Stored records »
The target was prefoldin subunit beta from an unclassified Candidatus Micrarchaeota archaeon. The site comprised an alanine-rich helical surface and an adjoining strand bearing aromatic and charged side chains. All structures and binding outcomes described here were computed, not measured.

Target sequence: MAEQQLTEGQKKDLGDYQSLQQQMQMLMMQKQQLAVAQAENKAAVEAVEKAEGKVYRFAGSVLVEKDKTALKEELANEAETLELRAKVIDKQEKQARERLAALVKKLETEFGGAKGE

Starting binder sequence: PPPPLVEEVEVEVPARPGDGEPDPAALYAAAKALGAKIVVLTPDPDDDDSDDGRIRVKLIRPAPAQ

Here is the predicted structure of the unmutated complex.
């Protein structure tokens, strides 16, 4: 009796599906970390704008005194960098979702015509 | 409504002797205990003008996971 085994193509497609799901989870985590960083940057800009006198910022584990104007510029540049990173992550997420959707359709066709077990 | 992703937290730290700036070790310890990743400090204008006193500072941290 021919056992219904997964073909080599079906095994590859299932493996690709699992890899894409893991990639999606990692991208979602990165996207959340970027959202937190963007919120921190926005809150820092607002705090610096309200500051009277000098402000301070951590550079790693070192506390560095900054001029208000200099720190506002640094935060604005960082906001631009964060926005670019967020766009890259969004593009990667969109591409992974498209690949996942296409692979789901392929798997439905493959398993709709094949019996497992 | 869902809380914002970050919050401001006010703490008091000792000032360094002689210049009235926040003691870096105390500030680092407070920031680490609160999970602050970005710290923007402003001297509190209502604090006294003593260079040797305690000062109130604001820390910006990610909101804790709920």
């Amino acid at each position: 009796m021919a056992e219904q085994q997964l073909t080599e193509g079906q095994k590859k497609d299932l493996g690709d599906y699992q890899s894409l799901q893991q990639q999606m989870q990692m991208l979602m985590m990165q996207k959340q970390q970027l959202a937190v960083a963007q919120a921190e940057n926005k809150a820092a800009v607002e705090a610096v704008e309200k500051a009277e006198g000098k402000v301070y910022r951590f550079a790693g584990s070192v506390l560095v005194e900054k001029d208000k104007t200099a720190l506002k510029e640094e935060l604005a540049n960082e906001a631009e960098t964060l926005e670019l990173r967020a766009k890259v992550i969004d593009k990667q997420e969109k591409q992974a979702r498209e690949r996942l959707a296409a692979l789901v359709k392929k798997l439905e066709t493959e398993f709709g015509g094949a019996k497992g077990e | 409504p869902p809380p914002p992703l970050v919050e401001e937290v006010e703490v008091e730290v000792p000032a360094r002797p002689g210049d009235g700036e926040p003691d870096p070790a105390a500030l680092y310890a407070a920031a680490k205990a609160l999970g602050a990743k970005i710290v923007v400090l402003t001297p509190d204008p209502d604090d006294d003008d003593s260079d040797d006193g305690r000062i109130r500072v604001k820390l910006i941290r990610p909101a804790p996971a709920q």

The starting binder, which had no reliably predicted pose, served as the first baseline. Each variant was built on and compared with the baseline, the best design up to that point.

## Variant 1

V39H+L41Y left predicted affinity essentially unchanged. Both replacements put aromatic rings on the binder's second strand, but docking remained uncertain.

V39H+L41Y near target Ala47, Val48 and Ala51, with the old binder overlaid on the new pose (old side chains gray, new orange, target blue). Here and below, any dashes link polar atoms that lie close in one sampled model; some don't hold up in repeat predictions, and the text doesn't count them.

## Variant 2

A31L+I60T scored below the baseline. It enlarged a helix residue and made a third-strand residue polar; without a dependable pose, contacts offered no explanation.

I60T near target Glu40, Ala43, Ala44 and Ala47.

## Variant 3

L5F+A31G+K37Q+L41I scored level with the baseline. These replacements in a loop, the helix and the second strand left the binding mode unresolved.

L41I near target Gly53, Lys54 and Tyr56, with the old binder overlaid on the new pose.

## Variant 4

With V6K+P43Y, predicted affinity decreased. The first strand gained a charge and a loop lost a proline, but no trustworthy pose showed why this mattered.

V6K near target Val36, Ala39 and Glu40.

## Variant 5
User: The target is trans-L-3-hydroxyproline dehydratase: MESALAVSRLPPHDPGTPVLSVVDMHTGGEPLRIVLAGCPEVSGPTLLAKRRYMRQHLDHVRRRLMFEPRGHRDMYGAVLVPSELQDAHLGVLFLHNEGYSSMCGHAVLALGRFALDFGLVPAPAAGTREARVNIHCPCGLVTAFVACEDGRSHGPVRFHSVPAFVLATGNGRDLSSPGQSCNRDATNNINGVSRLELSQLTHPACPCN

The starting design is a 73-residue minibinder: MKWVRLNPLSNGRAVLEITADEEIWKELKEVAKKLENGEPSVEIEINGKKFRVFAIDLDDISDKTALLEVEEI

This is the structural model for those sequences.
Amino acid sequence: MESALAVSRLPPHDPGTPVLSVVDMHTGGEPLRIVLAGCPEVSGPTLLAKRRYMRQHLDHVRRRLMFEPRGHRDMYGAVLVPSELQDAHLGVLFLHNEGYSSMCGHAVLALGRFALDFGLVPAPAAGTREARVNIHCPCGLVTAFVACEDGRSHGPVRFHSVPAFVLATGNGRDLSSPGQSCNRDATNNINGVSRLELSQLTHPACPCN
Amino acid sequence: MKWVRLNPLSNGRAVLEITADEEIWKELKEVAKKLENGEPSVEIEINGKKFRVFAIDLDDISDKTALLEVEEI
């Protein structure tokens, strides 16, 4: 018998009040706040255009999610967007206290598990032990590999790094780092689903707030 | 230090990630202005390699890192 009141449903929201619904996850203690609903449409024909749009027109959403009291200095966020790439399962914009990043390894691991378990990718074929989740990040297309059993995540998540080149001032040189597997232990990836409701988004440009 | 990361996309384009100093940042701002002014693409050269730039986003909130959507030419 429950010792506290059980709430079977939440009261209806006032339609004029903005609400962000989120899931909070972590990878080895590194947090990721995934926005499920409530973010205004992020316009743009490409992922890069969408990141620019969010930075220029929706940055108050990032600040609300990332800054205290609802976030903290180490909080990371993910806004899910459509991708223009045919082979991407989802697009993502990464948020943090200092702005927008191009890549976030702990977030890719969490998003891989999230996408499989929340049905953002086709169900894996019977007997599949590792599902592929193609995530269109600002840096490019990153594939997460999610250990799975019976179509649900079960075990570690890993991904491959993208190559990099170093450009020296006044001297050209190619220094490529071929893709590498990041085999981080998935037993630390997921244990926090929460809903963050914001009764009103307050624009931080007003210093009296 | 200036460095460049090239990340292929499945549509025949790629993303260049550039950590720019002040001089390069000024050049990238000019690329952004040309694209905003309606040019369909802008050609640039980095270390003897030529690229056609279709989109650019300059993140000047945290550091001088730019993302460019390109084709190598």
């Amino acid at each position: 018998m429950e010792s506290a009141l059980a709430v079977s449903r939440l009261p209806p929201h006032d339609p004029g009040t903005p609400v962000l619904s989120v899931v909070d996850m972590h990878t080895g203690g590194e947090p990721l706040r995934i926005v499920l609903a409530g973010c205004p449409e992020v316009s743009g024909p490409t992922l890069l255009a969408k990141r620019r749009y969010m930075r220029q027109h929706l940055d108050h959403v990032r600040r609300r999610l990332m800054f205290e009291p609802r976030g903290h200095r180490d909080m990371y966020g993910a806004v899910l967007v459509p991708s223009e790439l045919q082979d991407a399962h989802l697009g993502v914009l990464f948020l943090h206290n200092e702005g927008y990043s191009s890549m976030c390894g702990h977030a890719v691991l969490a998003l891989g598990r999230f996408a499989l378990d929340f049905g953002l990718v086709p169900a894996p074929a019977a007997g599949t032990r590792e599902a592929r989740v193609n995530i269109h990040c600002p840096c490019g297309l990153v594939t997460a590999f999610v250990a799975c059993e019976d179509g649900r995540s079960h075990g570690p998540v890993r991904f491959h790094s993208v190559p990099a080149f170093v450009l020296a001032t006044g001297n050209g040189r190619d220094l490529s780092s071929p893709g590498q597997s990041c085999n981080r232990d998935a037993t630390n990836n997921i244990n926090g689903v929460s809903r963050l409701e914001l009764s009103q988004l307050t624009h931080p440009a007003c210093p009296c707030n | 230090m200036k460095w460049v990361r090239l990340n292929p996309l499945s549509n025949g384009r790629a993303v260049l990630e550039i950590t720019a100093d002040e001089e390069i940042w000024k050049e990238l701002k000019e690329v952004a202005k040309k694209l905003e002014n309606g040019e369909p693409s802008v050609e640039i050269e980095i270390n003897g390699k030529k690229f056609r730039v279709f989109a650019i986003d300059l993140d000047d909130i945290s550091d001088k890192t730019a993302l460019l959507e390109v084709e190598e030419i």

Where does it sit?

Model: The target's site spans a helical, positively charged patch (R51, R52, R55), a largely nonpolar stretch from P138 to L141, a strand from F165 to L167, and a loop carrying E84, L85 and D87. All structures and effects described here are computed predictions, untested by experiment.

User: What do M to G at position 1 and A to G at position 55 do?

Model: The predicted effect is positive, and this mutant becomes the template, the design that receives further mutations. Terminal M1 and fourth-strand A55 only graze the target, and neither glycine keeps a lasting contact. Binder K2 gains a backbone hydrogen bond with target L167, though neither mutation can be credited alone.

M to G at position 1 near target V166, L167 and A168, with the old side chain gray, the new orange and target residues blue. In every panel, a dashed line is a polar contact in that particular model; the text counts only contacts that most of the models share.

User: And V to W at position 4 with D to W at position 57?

EXERCISE » Go through the entries above, and wherever a line holds the word "side", copy that line.

RESPONSE »
The target was prefoldin subunit beta from an unclassified Candidatus Micrarchaeota archaeon. The site comprised an alanine-rich helical surface and an adjoining strand bearing aromatic and charged side chains. All structures and binding outcomes described here were computed, not measured.
V39H+L41Y near target Ala47, Val48 and Ala51, with the old binder overlaid on the new pose (old side chains gray, new orange, target blue). Here and below, any dashes link polar atoms that lie close in one sampled model; some don't hold up in repeat predictions, and the text doesn't count them.
M to G at position 1 near target V166, L167 and A168, with the old side chain gray, the new orange and target residues blue. In every panel, a dashed line is a polar contact in that particular model; the text counts only contacts that most of the models share.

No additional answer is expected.